Compact closed forms for integral singularity of self-reaction elements of Green′s functions

首先分析电磁场数值分析中经常遇到的二维交变场Green函数矩形自作用单元积分 ,导出了八阶解析近似公式 ,同时还给出了积分奇异项的等积圆变换简洁闭式。在此基础上 ,给出了三维Green函数中任意三角形单元和立方体自作用单元积分奇异项的等积变换简洁闭式。从计算结果可见 ,这些解析闭式简洁且精度较高 ,为电大尺寸目标的分析提供了理论基础 。

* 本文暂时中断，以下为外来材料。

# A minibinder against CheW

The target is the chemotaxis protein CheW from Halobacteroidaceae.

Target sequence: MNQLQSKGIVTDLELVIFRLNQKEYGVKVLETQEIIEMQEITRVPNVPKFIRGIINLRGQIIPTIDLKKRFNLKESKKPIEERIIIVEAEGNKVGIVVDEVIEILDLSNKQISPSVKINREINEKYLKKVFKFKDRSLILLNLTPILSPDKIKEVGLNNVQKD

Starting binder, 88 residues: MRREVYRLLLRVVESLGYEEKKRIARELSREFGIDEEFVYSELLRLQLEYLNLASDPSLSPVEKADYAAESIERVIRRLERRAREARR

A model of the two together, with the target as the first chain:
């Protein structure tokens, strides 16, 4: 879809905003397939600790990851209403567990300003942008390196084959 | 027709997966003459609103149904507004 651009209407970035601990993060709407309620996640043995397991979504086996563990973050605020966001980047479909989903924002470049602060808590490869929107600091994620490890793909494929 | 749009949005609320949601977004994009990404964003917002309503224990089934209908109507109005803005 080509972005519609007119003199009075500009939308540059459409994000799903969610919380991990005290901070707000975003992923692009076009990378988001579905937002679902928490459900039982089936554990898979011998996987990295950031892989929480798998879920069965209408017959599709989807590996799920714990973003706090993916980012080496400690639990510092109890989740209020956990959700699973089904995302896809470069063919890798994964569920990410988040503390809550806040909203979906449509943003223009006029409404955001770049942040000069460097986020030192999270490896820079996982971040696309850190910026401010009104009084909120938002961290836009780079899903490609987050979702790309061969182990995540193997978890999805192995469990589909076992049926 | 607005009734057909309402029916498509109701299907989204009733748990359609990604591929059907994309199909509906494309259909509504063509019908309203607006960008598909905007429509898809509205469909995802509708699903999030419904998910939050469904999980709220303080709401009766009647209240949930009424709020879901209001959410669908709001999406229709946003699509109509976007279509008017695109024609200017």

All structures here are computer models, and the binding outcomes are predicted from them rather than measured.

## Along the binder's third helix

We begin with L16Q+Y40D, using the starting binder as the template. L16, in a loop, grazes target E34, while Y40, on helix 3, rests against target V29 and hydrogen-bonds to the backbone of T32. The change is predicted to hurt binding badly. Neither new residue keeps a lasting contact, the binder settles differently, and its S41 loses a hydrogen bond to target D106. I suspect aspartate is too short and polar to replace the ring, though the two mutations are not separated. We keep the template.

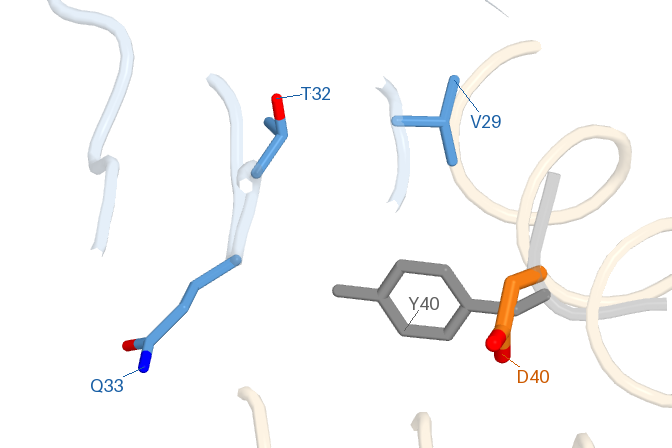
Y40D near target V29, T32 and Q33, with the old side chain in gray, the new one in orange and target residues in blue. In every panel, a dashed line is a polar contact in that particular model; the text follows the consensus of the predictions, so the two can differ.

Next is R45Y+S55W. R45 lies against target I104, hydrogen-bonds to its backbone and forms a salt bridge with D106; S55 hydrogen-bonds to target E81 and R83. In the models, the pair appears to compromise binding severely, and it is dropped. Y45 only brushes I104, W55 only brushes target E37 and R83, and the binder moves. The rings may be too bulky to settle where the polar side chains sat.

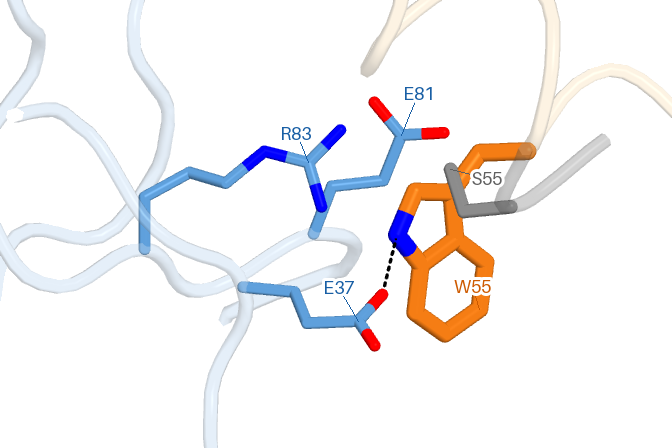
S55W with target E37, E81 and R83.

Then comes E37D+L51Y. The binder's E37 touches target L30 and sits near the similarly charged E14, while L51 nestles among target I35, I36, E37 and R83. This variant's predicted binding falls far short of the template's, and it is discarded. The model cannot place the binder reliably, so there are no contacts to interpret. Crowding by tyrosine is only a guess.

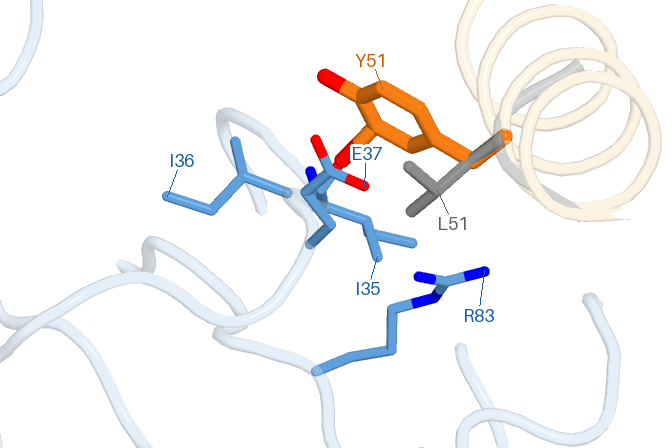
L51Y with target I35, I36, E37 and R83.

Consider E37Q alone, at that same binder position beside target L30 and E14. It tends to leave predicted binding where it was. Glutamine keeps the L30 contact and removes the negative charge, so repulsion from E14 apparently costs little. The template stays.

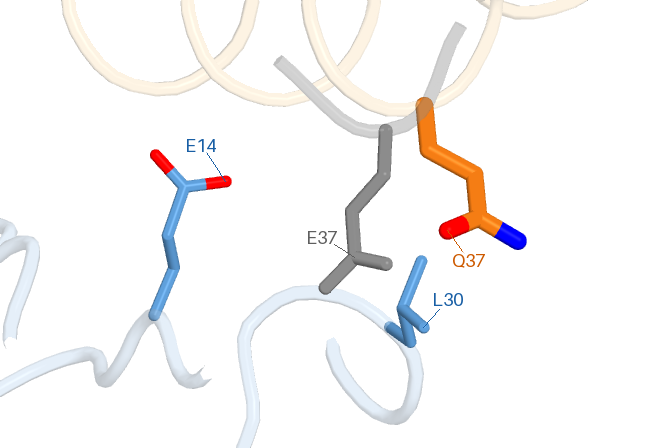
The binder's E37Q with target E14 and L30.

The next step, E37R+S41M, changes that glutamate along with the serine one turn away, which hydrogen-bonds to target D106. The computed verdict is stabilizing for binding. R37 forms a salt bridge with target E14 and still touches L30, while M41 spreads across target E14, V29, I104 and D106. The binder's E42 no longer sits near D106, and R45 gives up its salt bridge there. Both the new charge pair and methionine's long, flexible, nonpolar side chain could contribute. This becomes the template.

This paper begins with the integral of rectangular self-reaction elements of Green's functions in two-dimensional alternating fields, followed by a derivation of the eight-order analytic approximate formulations, and a compact closed-form for the integral singularity is also presented by using equal-area approximation. On this base, the compact closed forms for the integral singularities of the triangular and the cubic self-reaction elements of three-dimensional Green′s functions are derived by using equal-area circle and equal-volume sphere transformation, respectively. From the computational results, we see that these compact closed forms are of simplicity and high accuracy, which may be applied to the fast computation of the large electric dimension objects.